Das vorliegende Heft von Gesundheit braucht Politik (bitte entschuldigt, dass es leider etwas verspätet herausgekommen ist) beschäftigt sich mit der Digitalisierung der Medizin. Unbestreitbar hat diese ihre Vorteile, stellt sie einen Fortschritt gegenüber früheren Zeiten dar. Das sehen wir täglich in Klinik und Praxis. Aber die Digitalisierung der Medizin birgt auch bis heute kaum absehbare Risiken. Kritiklos wird heute von der Politik, der Wirtschaft und neuerdings auch dem deutschen Ärztetag die totale Digitalisierung des Gesundheitswesens als Zukunftsvision gepriesen. Bezeichnend ist, dass vielfach von Gesundheitswirtschaft gesprochen wird, wenn das Gesundheitswesen, also die medizinische Versorgung der PatientInnen, gemeint ist. Gesundheitswirtschaft aber ist, völlig unabhängig vom konkreten Nutzen für den PatientInnen, ein Zukunftsmarkt mit gigantischen, heute noch gar nicht absehbaren finanziellen Möglichkeiten. Interessant ist hierzu das im vorliegenden Heft abgedruckte Eckpunktepapier des Bundeswirtschaftsministeriums und die Kritik der »Datenschützer Rhein-Main« daran.

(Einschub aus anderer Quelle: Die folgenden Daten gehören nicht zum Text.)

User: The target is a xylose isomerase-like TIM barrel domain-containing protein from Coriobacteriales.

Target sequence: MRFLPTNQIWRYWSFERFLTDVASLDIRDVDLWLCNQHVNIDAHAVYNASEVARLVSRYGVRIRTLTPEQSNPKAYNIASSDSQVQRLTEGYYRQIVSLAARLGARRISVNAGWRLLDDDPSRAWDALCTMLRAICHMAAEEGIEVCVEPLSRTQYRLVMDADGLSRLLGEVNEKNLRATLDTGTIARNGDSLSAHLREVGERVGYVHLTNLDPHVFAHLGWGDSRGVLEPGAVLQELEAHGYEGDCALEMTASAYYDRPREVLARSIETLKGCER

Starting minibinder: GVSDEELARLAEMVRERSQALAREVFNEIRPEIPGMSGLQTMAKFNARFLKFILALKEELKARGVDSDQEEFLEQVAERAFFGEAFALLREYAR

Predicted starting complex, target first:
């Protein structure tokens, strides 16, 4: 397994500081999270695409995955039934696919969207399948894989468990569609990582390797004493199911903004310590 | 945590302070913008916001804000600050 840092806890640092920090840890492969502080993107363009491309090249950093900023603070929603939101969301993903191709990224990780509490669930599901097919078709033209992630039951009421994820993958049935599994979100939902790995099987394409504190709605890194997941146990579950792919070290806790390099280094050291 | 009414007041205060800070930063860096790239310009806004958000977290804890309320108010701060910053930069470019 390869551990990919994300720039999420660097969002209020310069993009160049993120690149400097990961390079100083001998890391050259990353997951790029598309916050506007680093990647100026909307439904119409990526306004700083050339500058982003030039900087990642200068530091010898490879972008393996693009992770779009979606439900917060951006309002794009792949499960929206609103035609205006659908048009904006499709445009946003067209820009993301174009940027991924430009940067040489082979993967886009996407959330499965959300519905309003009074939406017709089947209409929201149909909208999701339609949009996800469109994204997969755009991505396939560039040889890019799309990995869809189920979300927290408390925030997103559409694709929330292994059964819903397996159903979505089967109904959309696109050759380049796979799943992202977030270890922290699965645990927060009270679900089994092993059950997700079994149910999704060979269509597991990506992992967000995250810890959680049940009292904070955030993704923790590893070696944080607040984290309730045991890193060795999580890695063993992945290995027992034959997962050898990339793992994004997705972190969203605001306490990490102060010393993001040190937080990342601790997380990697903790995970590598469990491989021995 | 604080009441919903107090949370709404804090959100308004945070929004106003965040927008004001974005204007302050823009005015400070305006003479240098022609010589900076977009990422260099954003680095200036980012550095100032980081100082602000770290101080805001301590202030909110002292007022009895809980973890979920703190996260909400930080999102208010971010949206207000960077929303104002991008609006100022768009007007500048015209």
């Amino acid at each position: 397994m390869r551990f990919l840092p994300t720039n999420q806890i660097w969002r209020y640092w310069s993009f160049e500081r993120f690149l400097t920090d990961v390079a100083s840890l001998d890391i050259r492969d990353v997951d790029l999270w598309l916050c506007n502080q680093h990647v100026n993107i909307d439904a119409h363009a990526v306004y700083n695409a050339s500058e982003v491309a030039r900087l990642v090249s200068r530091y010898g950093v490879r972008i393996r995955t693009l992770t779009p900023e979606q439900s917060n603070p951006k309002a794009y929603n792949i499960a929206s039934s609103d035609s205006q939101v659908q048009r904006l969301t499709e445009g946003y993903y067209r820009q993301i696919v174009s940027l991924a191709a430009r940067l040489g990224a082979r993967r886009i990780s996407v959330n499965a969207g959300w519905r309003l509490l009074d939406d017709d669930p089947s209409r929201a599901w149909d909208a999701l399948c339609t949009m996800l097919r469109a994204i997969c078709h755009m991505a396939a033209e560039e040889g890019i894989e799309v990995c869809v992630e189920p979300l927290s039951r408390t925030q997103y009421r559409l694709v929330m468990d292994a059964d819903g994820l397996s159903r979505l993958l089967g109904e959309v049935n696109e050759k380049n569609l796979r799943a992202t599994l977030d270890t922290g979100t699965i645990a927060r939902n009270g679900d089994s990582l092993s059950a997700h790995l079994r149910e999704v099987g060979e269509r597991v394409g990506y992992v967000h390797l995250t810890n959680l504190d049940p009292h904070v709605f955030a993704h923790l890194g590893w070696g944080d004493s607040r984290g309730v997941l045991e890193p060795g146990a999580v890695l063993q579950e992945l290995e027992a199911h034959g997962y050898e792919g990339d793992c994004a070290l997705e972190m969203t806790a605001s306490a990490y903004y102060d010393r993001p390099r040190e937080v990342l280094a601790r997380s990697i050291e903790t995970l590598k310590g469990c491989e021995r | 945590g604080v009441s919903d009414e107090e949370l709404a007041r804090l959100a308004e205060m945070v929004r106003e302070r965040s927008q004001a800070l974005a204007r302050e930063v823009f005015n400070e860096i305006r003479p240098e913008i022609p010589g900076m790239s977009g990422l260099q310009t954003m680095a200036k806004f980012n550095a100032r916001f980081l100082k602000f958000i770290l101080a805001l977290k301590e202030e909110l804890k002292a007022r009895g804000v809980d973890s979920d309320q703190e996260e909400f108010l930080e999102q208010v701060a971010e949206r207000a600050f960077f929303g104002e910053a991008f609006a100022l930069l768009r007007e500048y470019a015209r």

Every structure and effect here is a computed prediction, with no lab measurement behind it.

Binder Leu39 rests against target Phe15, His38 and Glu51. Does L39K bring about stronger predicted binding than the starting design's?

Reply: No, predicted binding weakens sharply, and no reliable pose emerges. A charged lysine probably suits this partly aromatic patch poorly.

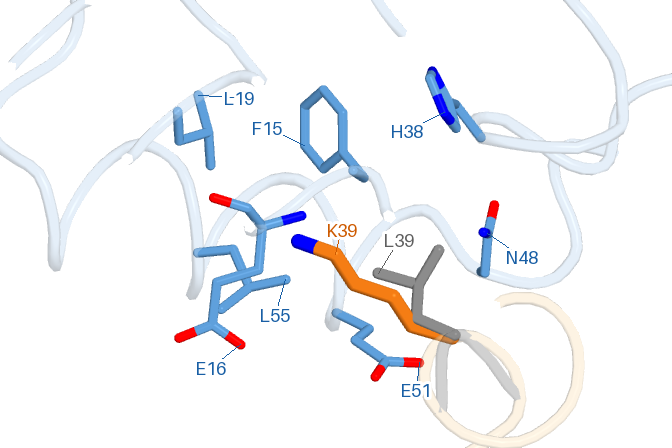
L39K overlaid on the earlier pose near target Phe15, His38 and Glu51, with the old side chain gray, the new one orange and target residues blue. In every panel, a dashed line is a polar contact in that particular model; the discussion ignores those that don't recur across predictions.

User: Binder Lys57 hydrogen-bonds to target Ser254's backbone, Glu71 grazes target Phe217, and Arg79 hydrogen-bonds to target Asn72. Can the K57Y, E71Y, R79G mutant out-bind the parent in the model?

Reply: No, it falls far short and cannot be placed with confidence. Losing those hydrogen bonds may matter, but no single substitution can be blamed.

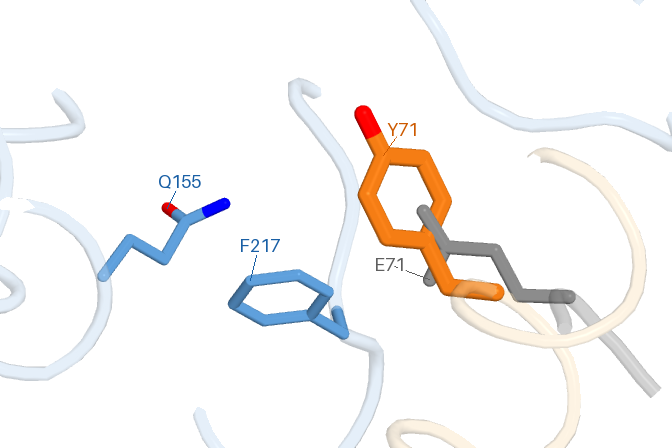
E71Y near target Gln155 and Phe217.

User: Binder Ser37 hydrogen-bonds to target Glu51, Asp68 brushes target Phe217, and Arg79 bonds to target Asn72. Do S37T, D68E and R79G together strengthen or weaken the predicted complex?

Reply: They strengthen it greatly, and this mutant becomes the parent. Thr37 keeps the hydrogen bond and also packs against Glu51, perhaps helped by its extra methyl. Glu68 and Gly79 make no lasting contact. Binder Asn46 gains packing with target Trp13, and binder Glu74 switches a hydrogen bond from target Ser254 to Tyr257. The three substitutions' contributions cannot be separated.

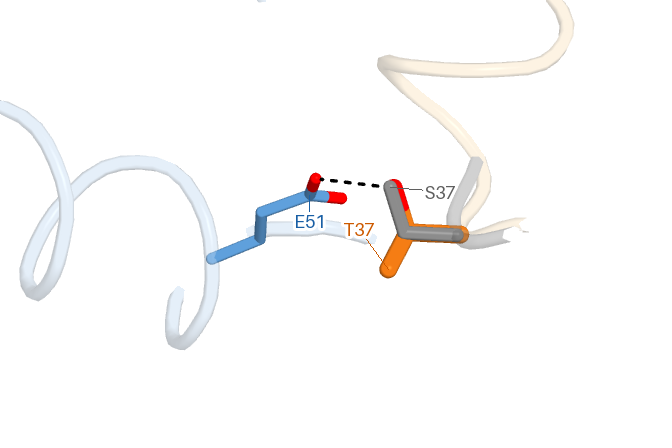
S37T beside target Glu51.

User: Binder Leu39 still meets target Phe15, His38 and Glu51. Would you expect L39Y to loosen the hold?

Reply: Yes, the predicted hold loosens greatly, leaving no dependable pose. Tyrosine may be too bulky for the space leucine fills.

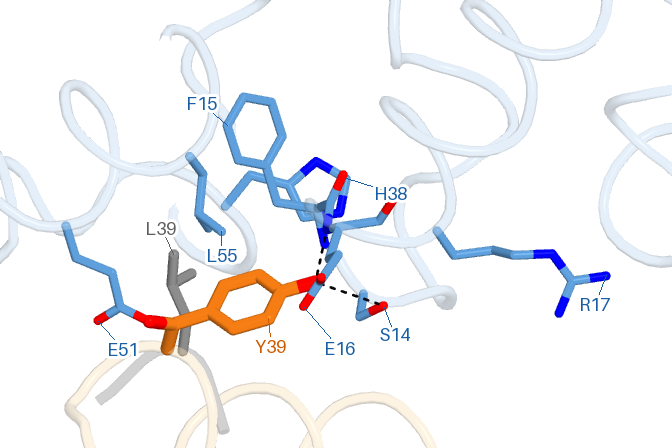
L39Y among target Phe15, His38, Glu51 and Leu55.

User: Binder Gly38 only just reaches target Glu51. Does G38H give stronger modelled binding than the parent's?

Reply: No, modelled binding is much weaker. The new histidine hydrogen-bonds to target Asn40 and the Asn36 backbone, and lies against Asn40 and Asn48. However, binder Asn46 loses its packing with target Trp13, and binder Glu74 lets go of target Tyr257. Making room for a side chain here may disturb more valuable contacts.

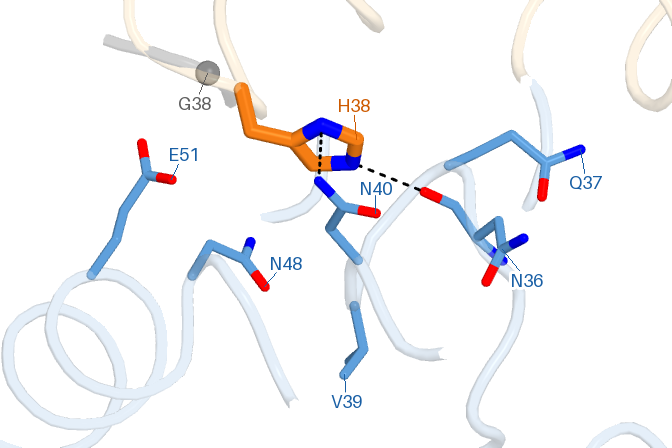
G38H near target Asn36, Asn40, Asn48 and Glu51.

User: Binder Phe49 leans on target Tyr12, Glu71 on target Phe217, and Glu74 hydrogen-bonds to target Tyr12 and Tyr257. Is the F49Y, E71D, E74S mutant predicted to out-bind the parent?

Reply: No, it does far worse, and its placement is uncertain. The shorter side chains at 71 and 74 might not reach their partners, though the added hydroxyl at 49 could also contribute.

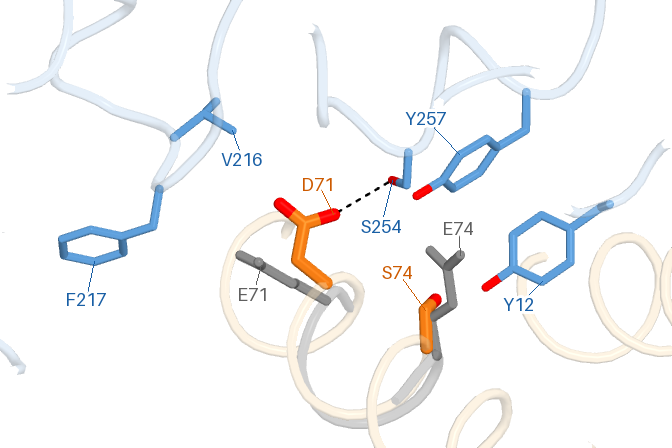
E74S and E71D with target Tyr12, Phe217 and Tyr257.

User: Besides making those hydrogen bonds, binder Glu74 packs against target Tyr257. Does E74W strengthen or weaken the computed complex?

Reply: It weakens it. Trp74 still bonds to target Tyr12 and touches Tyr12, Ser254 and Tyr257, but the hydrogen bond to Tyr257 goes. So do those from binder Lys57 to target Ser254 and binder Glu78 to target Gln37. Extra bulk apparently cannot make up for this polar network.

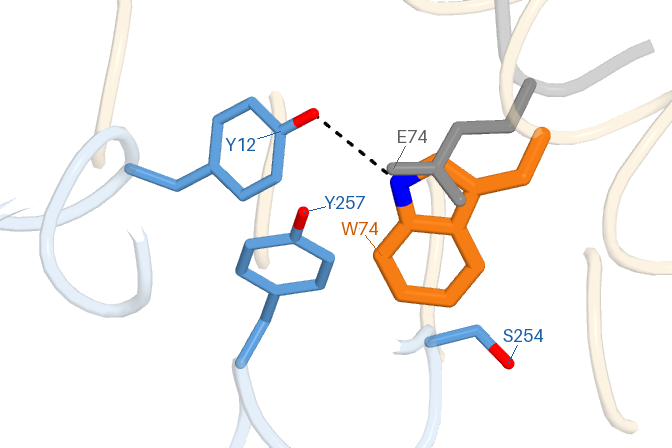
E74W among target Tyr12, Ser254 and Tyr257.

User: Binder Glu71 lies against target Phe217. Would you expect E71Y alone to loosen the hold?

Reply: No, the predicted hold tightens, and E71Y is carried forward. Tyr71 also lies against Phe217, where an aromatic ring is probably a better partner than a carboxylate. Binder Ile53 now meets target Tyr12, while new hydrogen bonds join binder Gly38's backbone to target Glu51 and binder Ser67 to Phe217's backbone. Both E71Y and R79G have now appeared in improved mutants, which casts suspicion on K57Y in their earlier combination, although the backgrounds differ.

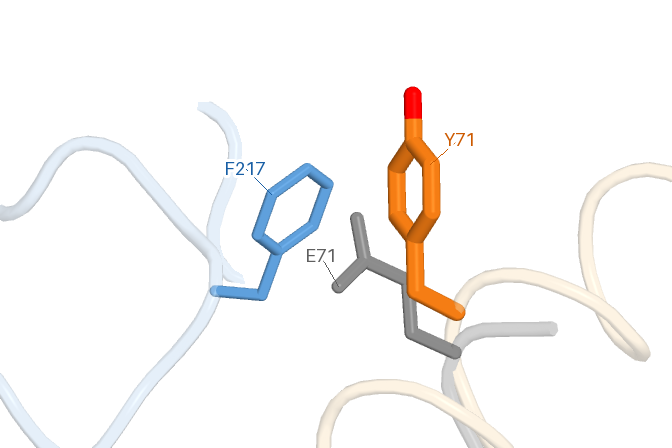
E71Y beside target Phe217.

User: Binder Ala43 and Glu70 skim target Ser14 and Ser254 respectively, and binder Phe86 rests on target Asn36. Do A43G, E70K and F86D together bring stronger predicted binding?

Das Wirtschaftsministerium gibt sich gar nicht mehr die sonst von der Politik gepflegte Mühe, die Interessen der Wirtschaft mit den Interessen der PatientInnen gleichzusetzen. Alles, was technisch denkbar und möglich ist, soll gemacht werden, ob es nun konkreten Nutzen bringt oder nicht. Theo Weichert, der ehemalige Datenschutzbeauftragte von Schleswig Holstein, beschreibt in seinem Beitrag, wie sensibel medizinische Daten sind und wie problematisch es ist, wenn Daten praktisch unbegrenzt verfügbar sind. Diese sensitiven Daten, einmal elektronisch abgespeichert, sind praktisch nicht mehr löschbar und auf Dauer mit dem Leben des Patienten oder der Patientin verbunden. Das Arzt- bzw. PatientInnengeheimnis wird damit leicht zur Illusion. Natürlich kann und soll man, wie es der vergangene Ärztetag getan hat, die völlige Verfügung der PatientInnen über ihre Daten fordern. Nur fragt sich, wie diese Kontrolle in der Praxis umgesetzt werden soll.

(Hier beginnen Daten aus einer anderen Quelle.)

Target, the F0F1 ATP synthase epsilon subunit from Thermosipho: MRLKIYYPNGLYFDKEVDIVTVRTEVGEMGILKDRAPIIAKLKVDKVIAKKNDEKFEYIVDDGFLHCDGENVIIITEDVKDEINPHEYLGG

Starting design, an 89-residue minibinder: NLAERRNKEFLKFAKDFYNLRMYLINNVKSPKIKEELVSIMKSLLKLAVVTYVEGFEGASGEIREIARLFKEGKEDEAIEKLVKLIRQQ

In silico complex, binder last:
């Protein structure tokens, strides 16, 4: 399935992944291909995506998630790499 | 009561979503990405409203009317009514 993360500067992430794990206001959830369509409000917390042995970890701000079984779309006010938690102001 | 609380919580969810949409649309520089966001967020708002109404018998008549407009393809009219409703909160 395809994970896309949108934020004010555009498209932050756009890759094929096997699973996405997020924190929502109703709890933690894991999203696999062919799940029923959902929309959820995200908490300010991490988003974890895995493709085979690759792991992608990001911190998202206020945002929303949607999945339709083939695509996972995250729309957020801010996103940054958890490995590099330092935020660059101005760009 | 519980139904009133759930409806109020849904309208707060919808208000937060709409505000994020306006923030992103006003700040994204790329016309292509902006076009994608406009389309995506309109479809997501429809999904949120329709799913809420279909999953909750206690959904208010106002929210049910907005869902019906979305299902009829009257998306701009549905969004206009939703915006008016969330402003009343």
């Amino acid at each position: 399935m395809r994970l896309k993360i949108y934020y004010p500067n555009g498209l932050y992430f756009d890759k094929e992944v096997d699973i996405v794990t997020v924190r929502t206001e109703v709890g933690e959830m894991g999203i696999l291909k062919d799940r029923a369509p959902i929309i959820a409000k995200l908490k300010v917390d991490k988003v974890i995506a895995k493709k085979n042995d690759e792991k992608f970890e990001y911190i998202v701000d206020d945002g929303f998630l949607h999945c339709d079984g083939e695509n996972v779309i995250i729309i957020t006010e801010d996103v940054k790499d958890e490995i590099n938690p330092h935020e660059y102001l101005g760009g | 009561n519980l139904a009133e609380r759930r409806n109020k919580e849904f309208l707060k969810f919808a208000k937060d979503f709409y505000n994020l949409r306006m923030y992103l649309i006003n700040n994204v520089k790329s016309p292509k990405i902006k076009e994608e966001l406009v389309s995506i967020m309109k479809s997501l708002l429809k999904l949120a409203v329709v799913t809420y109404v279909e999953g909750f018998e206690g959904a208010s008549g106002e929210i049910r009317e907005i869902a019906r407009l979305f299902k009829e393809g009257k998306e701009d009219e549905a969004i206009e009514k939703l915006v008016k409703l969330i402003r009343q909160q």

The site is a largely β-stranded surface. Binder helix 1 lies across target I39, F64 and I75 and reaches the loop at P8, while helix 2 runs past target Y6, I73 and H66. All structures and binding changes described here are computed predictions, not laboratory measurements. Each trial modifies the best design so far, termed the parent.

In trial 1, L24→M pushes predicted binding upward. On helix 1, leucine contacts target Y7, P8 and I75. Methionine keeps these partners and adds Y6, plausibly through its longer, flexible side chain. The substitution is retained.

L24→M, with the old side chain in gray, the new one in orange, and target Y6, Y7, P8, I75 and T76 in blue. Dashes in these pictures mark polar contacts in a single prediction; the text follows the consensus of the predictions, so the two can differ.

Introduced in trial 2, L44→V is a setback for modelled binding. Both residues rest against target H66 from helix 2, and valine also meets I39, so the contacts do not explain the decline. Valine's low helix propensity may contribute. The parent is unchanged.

Weichert weist ebenfalls darauf hin, dass mit dem digitalen Erfassen von PatientInnendaten ein mehr oder weniger verdecktes Sammeln von Daten für wissenschaftliche aber auch kommerzielle Auswertungen verbunden ist. Dringend notwendig sind deshalb öffentliche Standards und Zertifizierungsverfahren für das Speichern medizinischer Daten. Von diesen Standards aber sind wir noch weit entfernt.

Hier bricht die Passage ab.